WORK ITEM: Filter these entries down to the lines that hold the word "residues", and show each of them.

RECORDS TO PROCESS:
=== Section Start ===

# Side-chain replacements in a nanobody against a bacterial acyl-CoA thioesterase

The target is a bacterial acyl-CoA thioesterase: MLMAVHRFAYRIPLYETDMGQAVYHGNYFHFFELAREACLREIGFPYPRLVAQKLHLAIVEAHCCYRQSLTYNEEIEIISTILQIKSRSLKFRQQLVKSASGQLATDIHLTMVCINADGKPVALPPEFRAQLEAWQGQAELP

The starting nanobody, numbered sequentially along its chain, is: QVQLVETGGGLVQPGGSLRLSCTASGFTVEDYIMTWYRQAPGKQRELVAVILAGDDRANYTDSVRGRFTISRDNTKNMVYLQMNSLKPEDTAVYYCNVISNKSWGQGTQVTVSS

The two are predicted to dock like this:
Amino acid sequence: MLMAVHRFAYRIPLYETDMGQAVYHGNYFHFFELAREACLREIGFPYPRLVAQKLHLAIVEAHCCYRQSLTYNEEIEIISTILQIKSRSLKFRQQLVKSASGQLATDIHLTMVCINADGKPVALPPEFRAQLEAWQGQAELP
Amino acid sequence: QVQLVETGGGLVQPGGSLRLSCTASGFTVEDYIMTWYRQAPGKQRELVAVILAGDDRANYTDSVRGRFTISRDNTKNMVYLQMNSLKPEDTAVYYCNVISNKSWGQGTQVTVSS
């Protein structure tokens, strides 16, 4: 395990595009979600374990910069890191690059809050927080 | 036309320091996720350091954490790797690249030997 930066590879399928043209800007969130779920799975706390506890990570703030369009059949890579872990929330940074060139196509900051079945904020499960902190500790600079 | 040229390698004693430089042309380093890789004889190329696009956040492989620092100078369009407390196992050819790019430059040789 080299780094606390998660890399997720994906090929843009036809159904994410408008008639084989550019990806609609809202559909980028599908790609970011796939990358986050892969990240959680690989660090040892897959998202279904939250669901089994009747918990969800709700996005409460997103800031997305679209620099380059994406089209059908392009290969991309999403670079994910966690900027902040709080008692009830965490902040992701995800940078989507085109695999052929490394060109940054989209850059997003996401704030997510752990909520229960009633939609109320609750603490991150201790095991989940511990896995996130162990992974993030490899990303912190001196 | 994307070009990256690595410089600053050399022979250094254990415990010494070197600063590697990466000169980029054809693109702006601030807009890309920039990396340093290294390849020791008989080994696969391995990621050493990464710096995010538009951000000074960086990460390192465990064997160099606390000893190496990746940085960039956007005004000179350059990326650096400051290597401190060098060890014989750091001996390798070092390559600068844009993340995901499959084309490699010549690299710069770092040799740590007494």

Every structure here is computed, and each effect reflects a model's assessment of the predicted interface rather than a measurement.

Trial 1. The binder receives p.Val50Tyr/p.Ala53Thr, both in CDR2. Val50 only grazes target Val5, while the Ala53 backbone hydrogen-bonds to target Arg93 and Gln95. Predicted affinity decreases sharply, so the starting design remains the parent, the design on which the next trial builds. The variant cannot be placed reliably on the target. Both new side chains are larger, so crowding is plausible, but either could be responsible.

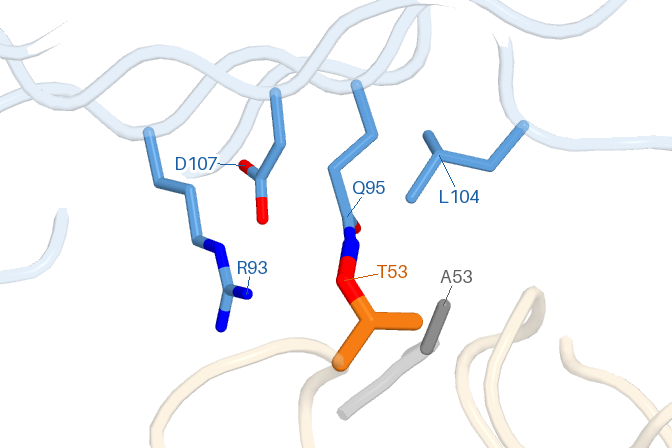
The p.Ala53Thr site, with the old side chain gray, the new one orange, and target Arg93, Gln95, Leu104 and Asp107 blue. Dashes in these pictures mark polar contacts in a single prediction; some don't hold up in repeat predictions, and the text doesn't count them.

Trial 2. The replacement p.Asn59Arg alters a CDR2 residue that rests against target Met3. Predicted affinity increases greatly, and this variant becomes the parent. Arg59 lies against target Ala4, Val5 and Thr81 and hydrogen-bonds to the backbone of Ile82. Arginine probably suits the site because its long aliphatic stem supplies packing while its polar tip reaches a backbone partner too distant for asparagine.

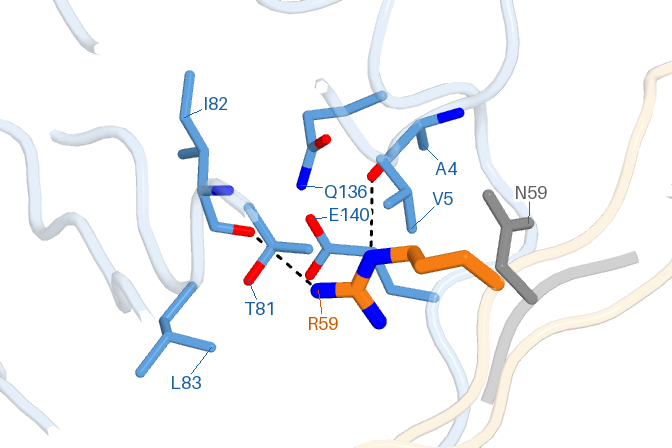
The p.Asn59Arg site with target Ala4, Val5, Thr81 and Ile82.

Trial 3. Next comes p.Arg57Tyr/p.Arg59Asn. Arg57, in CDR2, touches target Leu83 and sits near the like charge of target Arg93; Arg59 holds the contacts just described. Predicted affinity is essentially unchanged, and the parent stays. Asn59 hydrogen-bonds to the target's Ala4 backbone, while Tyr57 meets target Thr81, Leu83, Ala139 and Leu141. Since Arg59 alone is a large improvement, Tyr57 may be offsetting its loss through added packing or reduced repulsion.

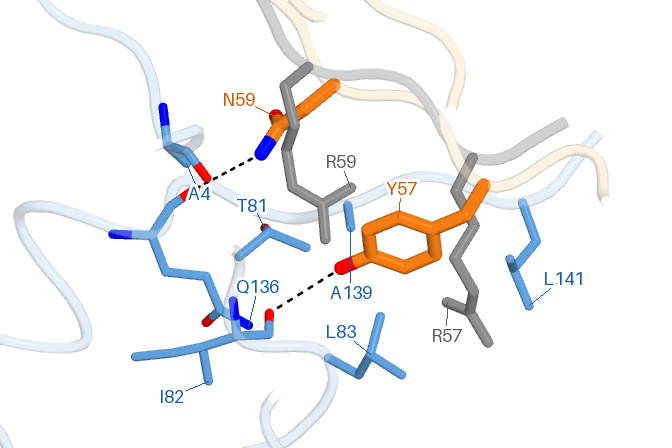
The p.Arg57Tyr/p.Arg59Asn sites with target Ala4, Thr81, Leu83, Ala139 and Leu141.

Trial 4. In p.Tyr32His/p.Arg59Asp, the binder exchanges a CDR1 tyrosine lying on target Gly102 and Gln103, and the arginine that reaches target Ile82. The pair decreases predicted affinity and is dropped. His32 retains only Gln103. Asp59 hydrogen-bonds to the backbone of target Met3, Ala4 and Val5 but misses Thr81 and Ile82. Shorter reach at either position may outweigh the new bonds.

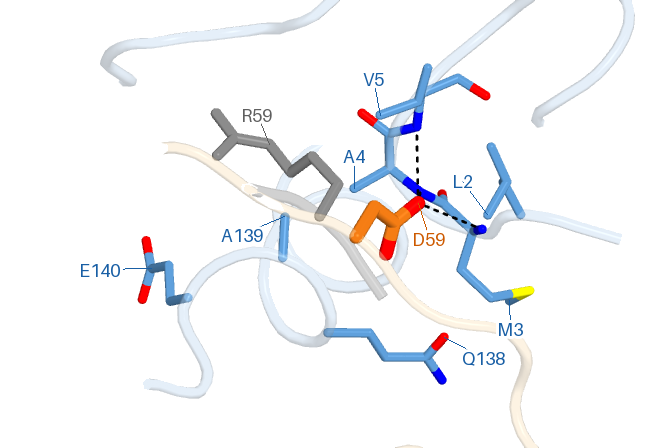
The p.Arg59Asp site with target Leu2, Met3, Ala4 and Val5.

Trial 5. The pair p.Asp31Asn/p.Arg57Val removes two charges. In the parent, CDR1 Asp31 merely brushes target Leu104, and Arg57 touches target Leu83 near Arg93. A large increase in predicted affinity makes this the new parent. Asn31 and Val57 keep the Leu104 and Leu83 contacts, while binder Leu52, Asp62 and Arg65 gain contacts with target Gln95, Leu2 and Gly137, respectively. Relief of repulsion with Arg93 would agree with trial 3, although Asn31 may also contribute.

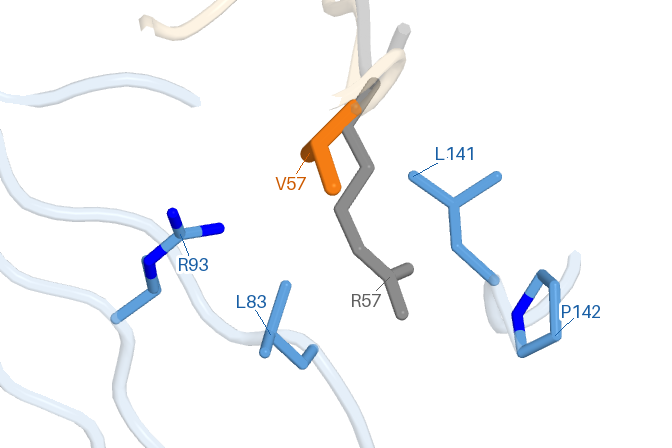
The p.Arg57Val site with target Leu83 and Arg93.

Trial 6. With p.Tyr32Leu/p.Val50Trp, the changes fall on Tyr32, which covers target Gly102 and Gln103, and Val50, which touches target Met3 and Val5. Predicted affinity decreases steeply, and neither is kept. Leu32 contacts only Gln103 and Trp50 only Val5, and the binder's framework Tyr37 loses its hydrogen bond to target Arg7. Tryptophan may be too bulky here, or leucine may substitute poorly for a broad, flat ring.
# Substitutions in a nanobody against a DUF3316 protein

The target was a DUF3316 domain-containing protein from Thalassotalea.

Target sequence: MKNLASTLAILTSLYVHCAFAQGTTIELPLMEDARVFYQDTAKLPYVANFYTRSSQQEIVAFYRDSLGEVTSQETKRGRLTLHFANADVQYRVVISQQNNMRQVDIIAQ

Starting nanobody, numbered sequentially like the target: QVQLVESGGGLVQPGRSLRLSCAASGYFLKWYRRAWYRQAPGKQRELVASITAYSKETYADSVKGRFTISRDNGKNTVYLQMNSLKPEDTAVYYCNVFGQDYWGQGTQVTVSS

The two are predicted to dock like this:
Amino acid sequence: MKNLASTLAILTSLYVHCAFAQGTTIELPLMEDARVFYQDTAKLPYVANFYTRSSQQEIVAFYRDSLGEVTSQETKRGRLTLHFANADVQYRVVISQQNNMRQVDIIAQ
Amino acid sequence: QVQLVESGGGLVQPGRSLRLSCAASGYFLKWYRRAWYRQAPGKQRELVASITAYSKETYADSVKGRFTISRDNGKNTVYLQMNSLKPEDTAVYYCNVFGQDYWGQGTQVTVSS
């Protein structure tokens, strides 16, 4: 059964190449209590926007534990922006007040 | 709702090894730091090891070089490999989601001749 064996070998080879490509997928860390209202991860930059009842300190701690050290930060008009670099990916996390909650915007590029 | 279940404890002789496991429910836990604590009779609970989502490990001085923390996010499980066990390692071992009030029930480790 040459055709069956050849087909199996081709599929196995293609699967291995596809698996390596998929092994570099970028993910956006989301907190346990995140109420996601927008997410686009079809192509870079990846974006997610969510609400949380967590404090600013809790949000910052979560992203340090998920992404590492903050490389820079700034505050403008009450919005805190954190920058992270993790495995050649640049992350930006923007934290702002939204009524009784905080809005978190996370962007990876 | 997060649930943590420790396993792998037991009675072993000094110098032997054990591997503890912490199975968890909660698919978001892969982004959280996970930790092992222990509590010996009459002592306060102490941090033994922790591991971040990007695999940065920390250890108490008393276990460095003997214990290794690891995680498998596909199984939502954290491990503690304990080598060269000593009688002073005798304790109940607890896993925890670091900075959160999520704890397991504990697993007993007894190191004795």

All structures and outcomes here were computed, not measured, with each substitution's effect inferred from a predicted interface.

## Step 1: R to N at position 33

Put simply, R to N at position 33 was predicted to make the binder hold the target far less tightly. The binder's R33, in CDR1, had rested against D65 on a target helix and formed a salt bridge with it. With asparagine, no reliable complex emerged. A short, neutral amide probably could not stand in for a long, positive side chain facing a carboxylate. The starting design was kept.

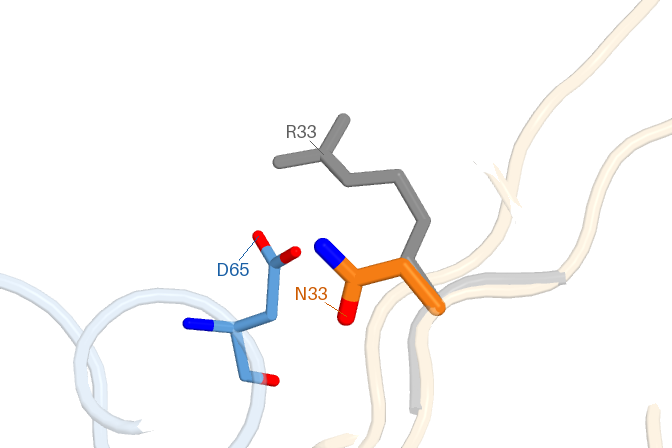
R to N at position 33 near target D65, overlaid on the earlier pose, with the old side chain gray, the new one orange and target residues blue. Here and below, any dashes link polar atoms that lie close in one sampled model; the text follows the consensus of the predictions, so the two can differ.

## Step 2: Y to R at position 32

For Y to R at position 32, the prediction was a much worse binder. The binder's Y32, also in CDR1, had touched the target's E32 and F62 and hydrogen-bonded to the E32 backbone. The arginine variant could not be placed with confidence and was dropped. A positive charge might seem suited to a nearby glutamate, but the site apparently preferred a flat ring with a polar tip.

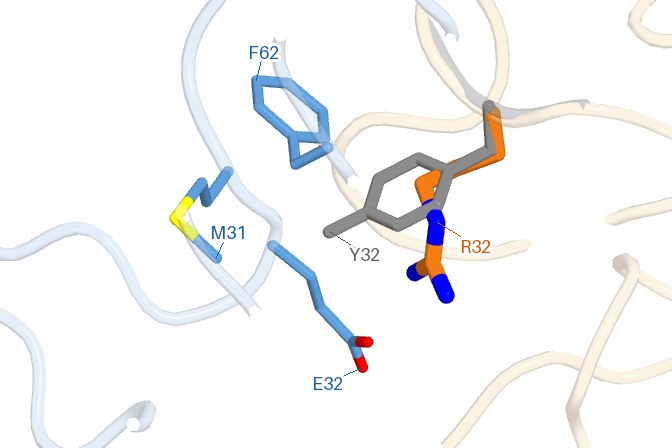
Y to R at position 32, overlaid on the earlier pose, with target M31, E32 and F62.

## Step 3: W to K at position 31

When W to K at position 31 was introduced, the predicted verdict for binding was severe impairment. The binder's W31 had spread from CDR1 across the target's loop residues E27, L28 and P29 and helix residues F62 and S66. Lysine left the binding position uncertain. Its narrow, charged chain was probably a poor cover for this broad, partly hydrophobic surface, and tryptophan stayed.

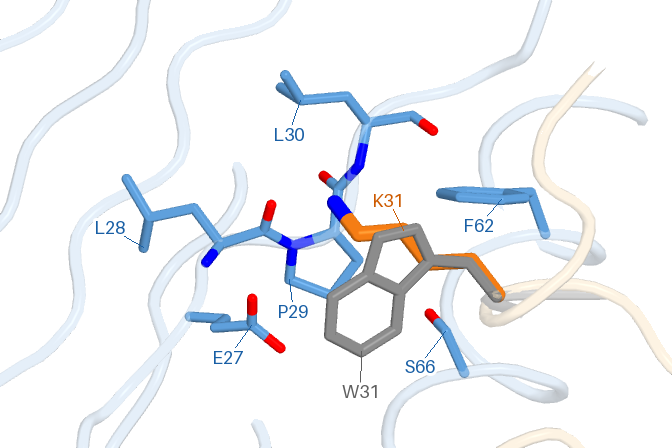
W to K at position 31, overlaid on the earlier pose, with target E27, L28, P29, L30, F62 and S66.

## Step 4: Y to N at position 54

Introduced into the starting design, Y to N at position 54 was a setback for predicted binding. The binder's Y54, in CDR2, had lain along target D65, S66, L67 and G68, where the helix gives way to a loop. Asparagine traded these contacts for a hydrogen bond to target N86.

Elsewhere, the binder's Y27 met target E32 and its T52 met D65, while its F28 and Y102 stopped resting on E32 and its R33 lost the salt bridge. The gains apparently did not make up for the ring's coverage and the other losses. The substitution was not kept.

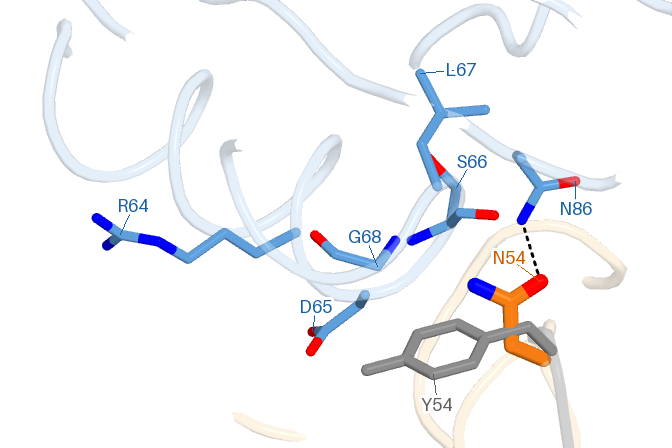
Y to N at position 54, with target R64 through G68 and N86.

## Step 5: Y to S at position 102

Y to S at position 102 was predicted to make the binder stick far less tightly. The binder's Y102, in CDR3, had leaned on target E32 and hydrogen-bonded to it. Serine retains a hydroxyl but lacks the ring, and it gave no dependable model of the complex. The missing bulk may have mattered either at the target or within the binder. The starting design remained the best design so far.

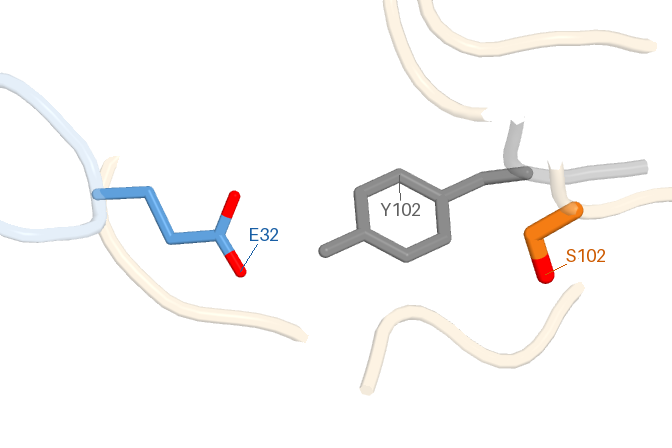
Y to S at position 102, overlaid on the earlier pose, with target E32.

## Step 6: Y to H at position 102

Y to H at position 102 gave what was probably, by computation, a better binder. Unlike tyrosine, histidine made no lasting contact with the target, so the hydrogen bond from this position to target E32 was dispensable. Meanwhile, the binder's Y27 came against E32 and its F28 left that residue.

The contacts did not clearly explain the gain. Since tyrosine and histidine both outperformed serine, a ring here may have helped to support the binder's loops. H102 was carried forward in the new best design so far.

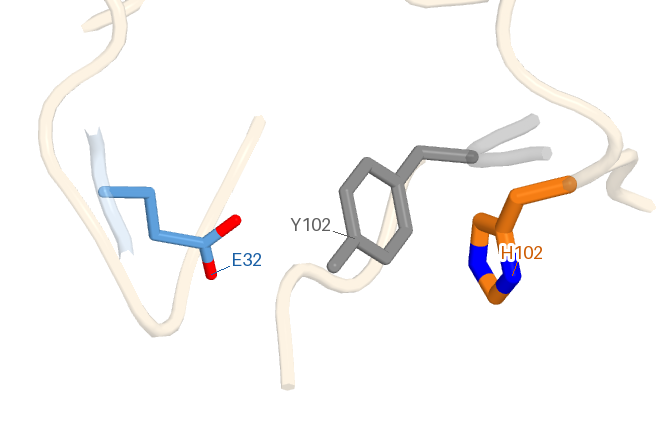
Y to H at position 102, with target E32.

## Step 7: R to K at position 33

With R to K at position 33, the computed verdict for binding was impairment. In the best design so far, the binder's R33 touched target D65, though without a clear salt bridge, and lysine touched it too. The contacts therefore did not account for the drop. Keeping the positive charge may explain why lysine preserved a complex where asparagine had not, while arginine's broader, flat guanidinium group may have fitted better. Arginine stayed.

=== Section End ===

RESPONSE TO THIS EXERCISE:
R to N at position 33 near target D65, overlaid on the earlier pose, with the old side chain gray, the new one orange and target residues blue. Here and below, any dashes link polar atoms that lie close in one sampled model; the text follows the consensus of the predictions, so the two can differ.
When W to K at position 31 was introduced, the predicted verdict for binding was severe impairment. The binder's W31 had spread from CDR1 across the target's loop residues E27, L28 and P29 and helix residues F62 and S66. Lysine left the binding position uncertain. Its narrow, charged chain was probably a poor cover for this broad, partly hydrophobic surface, and tryptophan stayed.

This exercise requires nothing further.